INSTRUCTIONS FOR THE TASK:
The response must be made up of the lines in the entries below that contain "domain".

EXTRACTED DATA:

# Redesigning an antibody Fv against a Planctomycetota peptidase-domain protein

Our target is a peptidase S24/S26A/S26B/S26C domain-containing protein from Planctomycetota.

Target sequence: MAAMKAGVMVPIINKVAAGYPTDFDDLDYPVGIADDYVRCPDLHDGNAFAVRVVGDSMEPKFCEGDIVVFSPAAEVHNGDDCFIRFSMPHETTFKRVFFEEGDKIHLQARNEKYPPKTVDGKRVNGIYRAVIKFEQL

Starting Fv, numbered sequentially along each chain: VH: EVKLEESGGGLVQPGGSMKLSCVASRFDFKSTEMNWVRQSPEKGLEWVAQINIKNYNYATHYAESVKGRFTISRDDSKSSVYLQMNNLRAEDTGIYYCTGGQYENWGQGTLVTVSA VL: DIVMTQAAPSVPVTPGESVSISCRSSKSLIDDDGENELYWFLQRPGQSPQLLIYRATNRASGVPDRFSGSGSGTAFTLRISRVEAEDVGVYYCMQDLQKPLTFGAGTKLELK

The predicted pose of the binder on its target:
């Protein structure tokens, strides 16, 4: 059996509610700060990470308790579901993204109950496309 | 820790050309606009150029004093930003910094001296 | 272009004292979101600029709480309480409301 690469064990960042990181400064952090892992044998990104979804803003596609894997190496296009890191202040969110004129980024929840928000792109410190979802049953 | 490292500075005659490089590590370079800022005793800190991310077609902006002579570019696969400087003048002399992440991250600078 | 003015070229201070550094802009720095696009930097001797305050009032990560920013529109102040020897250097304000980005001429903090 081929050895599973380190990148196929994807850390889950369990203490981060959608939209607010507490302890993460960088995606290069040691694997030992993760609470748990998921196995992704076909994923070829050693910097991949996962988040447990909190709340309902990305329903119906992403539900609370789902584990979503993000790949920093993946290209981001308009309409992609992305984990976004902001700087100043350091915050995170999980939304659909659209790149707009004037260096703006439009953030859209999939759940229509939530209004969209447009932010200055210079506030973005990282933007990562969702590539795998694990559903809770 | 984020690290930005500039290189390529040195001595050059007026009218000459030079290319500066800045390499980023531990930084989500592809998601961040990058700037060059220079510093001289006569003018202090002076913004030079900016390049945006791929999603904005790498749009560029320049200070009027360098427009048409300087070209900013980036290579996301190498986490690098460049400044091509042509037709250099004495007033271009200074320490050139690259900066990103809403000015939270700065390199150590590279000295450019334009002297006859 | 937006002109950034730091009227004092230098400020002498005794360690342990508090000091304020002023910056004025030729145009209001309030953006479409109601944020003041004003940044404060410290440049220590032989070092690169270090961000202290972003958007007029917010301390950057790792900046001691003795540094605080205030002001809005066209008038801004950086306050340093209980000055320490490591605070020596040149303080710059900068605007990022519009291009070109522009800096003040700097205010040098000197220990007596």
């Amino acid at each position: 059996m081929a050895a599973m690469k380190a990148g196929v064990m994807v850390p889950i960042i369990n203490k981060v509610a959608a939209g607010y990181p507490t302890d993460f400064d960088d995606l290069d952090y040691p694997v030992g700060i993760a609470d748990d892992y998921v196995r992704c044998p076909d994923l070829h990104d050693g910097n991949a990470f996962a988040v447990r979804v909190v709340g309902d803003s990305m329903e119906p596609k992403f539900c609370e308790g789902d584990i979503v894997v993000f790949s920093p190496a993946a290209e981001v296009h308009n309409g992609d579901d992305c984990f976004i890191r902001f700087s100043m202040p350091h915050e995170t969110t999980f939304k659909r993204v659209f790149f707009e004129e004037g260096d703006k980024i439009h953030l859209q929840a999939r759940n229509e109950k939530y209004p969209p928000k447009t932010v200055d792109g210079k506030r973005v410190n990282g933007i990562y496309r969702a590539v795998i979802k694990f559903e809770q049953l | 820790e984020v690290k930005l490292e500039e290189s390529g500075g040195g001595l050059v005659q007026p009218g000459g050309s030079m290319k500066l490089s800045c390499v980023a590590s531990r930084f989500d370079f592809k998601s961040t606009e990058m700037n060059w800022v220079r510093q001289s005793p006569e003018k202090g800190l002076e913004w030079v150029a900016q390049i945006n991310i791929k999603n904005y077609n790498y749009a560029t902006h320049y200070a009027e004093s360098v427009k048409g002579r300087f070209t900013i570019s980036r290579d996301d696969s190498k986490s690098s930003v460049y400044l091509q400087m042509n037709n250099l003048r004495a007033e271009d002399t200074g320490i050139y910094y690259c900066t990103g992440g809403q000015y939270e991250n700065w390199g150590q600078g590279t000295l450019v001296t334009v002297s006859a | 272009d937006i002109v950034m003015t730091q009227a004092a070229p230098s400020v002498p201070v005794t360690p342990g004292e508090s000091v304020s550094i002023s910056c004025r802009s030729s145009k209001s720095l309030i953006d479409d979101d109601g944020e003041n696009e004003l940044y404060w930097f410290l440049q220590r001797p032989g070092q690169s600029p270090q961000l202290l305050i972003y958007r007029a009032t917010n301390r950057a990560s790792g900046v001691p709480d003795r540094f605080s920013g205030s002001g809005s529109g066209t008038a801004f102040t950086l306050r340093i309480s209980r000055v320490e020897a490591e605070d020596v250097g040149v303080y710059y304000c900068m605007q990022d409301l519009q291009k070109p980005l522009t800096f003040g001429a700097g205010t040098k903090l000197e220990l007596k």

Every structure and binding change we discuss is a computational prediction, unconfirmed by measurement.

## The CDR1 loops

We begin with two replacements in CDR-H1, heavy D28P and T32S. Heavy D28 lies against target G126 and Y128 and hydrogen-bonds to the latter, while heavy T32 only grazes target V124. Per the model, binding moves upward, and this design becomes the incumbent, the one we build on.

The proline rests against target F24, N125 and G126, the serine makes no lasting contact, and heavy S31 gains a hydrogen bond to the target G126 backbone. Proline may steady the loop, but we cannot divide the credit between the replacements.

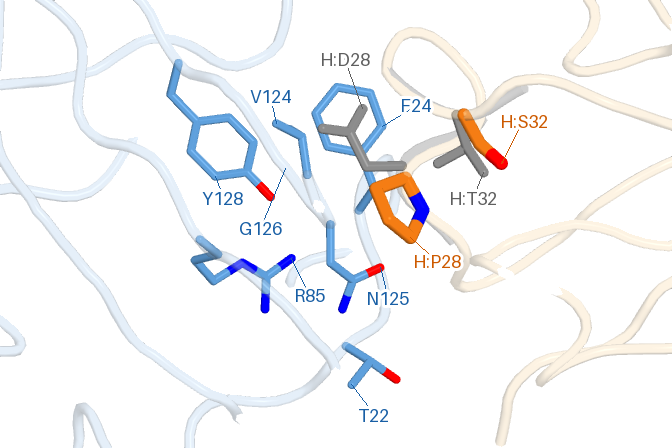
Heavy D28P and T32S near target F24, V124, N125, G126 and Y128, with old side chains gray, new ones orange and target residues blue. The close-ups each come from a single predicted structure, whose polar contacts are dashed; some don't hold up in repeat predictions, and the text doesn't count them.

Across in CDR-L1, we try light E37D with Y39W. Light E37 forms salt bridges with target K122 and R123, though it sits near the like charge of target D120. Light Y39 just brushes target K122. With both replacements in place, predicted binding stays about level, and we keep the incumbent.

EXERCISE RESULT:
# Redesigning an antibody Fv against a Planctomycetota peptidase-domain protein
Our target is a peptidase S24/S26A/S26B/S26C domain-containing protein from Planctomycetota.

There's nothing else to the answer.